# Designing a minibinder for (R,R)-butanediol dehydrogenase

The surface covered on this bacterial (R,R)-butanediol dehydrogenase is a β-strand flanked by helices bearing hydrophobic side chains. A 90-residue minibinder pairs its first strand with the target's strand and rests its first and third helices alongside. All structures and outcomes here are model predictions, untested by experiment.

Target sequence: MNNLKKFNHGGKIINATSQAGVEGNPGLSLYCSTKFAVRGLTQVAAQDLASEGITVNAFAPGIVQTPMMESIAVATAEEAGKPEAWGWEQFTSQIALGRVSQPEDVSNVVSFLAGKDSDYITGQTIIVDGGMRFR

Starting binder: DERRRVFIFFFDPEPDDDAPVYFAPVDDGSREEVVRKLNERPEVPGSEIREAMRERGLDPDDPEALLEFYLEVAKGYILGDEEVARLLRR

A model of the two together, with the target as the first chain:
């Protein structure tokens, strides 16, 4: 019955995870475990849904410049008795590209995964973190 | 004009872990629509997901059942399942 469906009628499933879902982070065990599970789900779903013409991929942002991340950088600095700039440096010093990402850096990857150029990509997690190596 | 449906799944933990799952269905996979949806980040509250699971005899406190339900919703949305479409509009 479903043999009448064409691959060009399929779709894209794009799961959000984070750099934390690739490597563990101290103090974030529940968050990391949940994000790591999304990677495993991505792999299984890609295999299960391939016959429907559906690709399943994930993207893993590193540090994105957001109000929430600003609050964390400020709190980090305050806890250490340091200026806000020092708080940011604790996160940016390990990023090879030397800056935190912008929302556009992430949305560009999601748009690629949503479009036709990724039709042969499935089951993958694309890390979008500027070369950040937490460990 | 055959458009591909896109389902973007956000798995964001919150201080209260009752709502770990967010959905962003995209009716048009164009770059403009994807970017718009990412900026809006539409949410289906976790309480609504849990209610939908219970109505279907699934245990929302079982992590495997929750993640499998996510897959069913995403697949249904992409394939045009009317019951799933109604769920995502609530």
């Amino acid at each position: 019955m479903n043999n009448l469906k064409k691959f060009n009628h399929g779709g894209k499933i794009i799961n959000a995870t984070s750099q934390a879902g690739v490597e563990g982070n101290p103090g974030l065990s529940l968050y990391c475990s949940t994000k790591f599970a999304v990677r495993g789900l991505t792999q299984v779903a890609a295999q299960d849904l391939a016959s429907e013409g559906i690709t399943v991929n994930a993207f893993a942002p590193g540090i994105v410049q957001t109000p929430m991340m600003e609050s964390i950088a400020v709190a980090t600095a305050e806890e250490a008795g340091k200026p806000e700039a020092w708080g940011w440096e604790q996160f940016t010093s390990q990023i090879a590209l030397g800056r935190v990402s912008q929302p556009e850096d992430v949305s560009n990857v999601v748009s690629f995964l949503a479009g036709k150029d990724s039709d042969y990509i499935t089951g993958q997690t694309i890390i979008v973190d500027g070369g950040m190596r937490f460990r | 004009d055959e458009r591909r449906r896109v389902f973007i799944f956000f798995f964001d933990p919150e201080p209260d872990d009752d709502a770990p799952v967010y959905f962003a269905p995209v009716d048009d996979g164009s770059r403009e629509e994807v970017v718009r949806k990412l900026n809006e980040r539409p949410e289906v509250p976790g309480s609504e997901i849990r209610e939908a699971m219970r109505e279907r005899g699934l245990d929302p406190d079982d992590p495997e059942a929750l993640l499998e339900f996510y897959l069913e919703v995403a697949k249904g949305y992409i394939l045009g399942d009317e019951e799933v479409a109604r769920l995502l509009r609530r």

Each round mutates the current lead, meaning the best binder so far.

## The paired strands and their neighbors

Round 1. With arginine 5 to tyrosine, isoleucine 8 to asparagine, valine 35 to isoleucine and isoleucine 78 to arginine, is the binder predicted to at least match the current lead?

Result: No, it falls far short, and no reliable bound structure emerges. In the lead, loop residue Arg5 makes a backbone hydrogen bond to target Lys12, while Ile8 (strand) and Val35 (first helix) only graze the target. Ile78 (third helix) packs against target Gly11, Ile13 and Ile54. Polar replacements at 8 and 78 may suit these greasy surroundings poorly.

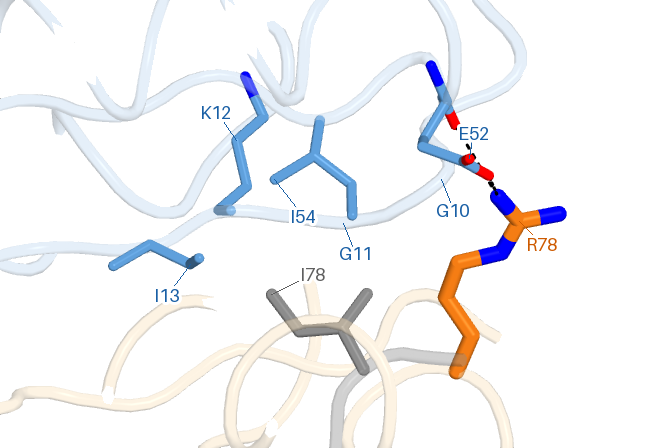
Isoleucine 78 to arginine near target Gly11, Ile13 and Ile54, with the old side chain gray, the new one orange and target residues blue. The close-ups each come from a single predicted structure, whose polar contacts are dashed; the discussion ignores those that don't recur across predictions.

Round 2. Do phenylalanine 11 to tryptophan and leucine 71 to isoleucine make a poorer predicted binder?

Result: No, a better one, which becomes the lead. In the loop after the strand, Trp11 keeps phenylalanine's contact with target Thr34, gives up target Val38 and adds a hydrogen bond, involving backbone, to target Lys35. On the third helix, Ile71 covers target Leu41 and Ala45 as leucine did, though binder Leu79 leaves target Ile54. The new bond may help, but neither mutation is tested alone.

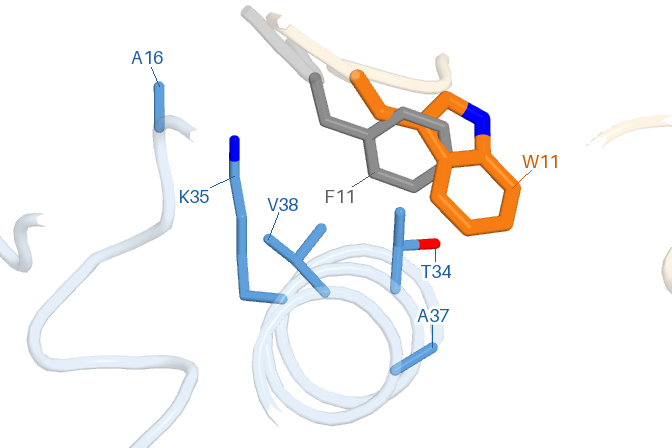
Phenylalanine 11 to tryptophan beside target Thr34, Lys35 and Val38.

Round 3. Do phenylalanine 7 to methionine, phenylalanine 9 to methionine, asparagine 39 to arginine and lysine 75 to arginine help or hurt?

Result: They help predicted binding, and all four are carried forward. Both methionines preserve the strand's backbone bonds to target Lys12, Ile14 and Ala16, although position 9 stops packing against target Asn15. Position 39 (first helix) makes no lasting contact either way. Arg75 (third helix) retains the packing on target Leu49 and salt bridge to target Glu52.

-=-=-=-=-

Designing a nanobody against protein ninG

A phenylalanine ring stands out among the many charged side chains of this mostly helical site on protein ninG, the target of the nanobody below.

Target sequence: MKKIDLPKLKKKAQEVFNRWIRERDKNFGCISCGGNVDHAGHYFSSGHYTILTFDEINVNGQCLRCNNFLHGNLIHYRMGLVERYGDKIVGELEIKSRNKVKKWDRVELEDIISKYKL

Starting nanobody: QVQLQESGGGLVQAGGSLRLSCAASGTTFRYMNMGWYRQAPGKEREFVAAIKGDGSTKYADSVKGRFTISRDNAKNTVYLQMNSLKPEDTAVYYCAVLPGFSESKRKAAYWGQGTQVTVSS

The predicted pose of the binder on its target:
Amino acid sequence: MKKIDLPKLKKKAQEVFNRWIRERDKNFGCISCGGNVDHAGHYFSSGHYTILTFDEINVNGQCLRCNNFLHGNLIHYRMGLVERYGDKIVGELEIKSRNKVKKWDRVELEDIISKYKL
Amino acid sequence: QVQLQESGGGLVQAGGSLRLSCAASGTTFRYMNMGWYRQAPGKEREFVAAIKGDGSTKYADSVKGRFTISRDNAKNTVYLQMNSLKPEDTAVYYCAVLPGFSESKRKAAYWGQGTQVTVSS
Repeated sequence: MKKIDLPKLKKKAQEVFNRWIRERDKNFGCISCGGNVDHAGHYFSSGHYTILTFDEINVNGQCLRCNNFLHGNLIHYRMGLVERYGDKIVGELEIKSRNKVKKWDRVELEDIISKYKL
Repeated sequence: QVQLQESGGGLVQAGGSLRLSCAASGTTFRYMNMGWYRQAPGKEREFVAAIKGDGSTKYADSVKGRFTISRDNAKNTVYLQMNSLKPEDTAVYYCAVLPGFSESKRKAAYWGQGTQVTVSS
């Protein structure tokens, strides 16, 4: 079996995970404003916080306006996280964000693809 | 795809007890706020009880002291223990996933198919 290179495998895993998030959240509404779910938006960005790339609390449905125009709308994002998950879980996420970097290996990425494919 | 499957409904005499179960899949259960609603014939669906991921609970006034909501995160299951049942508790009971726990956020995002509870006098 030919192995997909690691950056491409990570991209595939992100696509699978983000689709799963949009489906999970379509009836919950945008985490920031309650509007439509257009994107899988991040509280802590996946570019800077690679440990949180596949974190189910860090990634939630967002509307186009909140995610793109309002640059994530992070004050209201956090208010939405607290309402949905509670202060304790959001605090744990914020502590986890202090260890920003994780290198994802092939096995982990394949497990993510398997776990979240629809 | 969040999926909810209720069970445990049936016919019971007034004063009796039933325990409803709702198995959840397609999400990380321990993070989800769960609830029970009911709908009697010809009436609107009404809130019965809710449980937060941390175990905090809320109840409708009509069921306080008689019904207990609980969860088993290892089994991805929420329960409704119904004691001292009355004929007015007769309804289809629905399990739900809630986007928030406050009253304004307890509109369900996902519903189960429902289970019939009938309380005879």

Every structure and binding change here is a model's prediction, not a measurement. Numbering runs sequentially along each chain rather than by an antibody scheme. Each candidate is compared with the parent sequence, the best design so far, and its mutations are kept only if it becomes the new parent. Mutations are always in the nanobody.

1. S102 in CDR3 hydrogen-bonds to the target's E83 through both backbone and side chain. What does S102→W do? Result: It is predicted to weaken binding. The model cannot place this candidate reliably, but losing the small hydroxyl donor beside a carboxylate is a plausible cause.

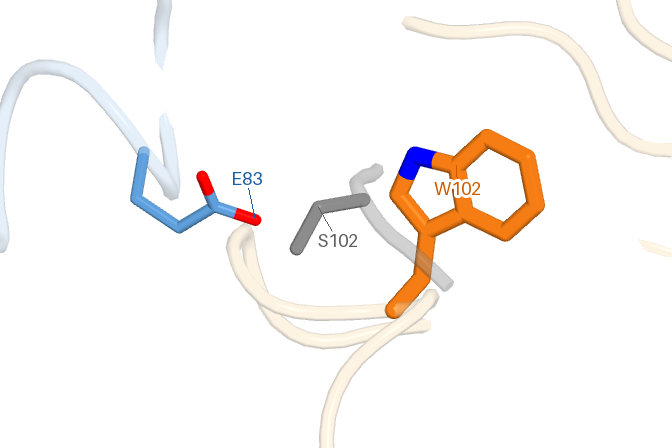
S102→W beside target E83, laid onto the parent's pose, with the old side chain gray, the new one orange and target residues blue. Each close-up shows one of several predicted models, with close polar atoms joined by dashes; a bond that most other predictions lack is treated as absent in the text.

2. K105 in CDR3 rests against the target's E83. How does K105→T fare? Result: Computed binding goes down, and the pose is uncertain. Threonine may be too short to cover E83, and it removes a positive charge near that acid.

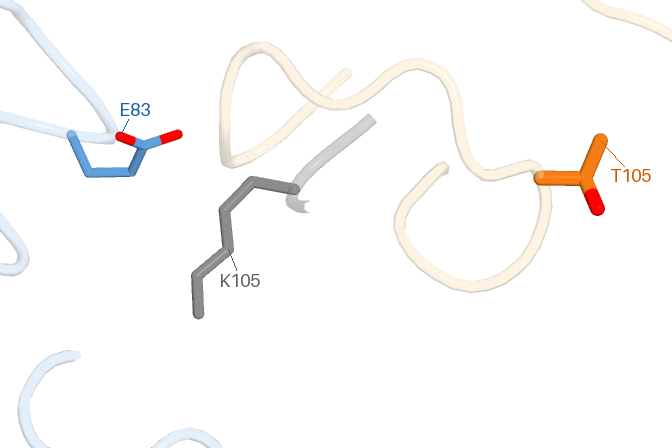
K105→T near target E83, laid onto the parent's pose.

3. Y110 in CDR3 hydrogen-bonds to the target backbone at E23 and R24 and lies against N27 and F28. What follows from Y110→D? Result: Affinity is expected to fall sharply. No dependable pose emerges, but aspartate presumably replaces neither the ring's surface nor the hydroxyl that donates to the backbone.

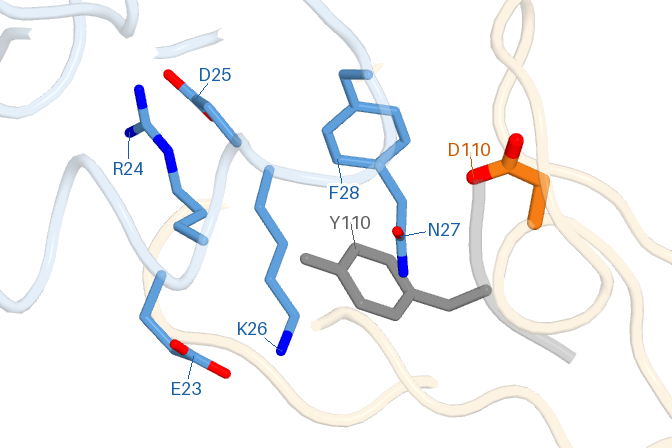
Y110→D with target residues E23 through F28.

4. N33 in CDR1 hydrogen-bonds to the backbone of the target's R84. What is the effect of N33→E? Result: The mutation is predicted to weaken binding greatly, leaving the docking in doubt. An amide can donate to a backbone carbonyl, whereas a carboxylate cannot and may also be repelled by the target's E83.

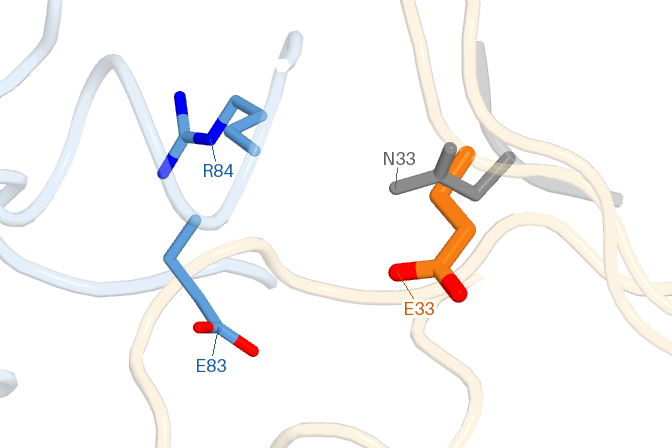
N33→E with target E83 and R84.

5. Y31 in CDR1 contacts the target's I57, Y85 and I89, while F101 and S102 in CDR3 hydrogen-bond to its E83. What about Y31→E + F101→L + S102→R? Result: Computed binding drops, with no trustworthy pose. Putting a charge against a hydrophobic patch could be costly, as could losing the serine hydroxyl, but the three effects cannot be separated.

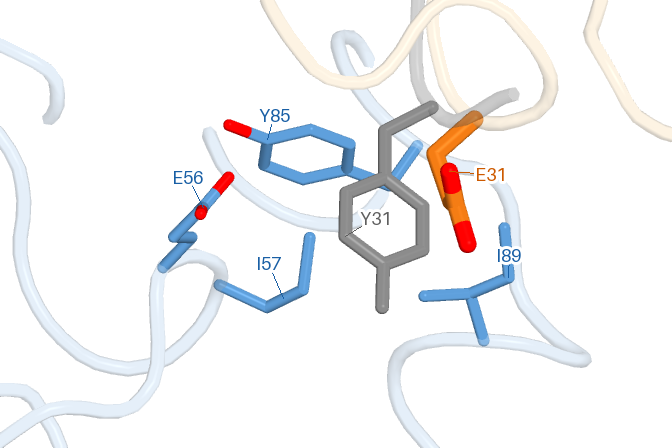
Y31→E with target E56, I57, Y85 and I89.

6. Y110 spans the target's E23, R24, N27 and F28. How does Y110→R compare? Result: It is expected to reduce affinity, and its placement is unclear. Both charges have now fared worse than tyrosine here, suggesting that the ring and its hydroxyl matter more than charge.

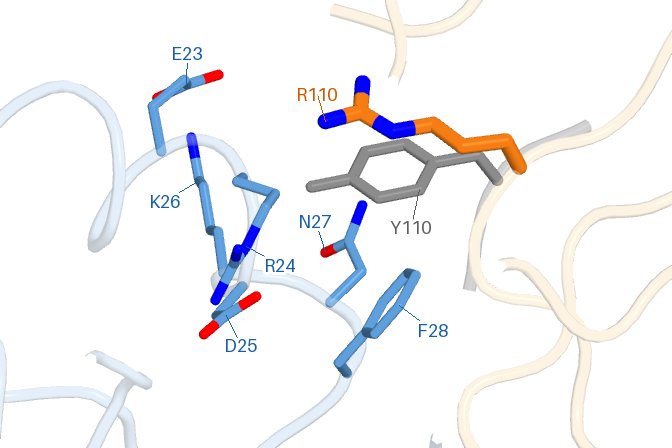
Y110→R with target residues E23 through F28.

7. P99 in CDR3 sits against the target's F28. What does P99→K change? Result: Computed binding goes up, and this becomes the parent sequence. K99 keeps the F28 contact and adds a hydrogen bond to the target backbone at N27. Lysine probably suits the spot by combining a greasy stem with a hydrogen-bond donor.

-=-=-=-=-

• _Exercise goal_
Would you output the lines above from the line holding "K105→T near target" up to and including the line holding "N33→E with target E83 and R84.", exactly and only those, with no pictures?

• _Reply to the task_
K105→T near target E83, laid onto the parent's pose.

3. Y110 in CDR3 hydrogen-bonds to the target backbone at E23 and R24 and lies against N27 and F28. What follows from Y110→D? Result: Affinity is expected to fall sharply. No dependable pose emerges, but aspartate presumably replaces neither the ring's surface nor the hydroxyl that donates to the backbone.

Y110→D with target residues E23 through F28.

4. N33 in CDR1 hydrogen-bonds to the backbone of the target's R84. What is the effect of N33→E? Result: The mutation is predicted to weaken binding greatly, leaving the docking in doubt. An amide can donate to a backbone carbonyl, whereas a carboxylate cannot and may also be repelled by the target's E83.

N33→E with target E83 and R84.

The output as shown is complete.